U.S. EPA fines SoCal auto parts company over $152,000 for selling ‘defeat’ devices
Enforcement action undertaken jointly with California Air Resources Board
LOS ANGELES – Today, the U.S. Environmental Protection Agency (EPA) has announced a settlement with K 2 Motor Corp., doing business as Spec-D Tuning, over Clean Air Act (CAA) violations. K 2 Motor Corp, based out of the City of Industry, offered for sale and sold aftermarket auto parts that bypass or disable required emissions control systems, otherwise known as defeat devices. The company will pay $152,160 in penalties. This settlement is part of EPA’s National Compliance Initiative, which focuses on stopping the manufacture, sale, and installation of defeat devices on vehicles and engines. The enforcement action was taken in collaboration with the California Air Resources Board (CARB).
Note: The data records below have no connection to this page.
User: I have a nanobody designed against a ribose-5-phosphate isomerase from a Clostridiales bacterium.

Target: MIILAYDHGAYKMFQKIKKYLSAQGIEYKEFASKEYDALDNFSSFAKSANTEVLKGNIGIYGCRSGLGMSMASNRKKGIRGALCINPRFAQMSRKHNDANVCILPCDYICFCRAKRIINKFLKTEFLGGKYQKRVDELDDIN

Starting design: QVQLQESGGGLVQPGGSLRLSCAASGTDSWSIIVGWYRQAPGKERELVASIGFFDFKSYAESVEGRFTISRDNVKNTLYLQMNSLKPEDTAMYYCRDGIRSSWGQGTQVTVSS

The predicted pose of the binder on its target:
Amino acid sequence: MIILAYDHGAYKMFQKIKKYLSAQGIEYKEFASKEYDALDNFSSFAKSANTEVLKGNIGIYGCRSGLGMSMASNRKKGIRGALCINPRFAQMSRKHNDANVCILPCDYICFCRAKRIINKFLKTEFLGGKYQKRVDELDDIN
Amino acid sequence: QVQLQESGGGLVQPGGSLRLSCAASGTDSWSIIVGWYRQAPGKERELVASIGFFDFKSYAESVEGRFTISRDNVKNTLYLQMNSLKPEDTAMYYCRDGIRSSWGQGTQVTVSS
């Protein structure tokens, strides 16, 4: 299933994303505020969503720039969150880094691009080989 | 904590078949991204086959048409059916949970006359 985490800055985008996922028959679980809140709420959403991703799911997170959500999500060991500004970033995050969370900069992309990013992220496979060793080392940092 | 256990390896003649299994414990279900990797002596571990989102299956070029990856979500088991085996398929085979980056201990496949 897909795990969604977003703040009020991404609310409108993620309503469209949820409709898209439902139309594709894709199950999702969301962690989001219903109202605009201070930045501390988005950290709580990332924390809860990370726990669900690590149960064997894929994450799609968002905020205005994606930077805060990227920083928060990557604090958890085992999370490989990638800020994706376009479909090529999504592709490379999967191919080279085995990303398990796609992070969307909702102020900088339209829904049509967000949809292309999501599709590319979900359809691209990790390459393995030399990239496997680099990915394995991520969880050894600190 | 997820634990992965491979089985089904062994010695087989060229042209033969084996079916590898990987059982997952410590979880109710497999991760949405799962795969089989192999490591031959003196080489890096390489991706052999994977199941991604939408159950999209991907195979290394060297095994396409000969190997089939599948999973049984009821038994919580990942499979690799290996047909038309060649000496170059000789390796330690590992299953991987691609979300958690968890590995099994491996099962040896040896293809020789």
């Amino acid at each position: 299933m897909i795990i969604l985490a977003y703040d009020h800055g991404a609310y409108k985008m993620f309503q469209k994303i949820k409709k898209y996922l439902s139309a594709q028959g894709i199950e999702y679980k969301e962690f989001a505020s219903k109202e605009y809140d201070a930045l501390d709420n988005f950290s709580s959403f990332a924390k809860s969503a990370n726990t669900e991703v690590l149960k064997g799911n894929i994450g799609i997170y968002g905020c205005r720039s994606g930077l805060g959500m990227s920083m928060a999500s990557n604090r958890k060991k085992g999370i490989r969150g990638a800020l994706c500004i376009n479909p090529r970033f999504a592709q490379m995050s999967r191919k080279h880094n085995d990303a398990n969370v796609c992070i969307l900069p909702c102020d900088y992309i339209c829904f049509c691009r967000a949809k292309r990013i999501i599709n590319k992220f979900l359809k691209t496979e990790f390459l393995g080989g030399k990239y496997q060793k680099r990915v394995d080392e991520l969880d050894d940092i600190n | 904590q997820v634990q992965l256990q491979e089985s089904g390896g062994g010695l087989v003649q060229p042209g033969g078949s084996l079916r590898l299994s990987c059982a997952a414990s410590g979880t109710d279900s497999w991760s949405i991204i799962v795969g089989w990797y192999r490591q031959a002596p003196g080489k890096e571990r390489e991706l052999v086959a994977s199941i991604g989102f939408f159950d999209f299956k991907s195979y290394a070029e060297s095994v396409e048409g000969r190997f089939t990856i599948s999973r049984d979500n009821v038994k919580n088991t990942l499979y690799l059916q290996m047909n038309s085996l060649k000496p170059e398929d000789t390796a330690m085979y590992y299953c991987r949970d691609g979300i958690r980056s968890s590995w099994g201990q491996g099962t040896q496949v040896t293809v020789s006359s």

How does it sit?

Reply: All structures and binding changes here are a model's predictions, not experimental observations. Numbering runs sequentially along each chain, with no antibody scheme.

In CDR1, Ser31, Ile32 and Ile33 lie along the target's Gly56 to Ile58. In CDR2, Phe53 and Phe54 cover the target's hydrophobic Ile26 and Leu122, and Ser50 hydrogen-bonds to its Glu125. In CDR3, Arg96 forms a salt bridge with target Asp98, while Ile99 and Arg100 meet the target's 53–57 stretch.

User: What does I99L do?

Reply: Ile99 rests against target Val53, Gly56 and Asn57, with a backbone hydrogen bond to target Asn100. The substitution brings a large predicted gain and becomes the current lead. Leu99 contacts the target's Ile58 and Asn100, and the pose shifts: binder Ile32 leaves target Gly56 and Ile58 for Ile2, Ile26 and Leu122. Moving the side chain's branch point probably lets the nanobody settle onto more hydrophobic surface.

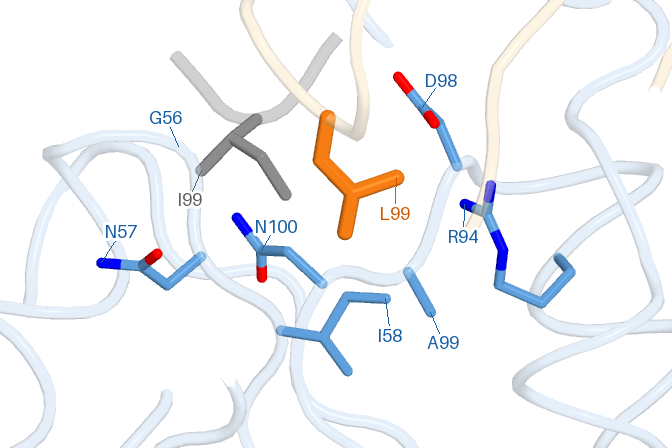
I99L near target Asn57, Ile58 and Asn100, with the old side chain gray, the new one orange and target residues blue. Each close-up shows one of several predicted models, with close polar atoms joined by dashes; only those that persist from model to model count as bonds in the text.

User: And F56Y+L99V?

“We are proud to work alongside our state partners in stopping illegal aftermarket defeat devices that cause harmful pollution on our roads and in our communities,” said EPA Pacific Southwest Regional Director of the Enforcement and Compliance Assurance Division, Amy Miller. “We will continue to investigate and penalize anyone who manufactures, sells, or installs these types of illegal products.”
In addition to the EPA’s case, CARB also settled with K 2 Motor Corp. for emissions violations related to the sale of non-exempt aftermarket vehicle parts in California and collected a penalty of $88,696. The penalty will be used to fund air quality education for students in the San Diego area as well as support CARB research projects.
“These ‘defeat’ devices are illegal and harm public health. CARB takes enforcement of the Clean Air Act seriously, and thanks to our collaboration with the U.S. EPA, another company has been stopped from continuing to undermine our collective efforts to ensure clean air for all,” said Todd Sax, CARB Enforcement Division Chief.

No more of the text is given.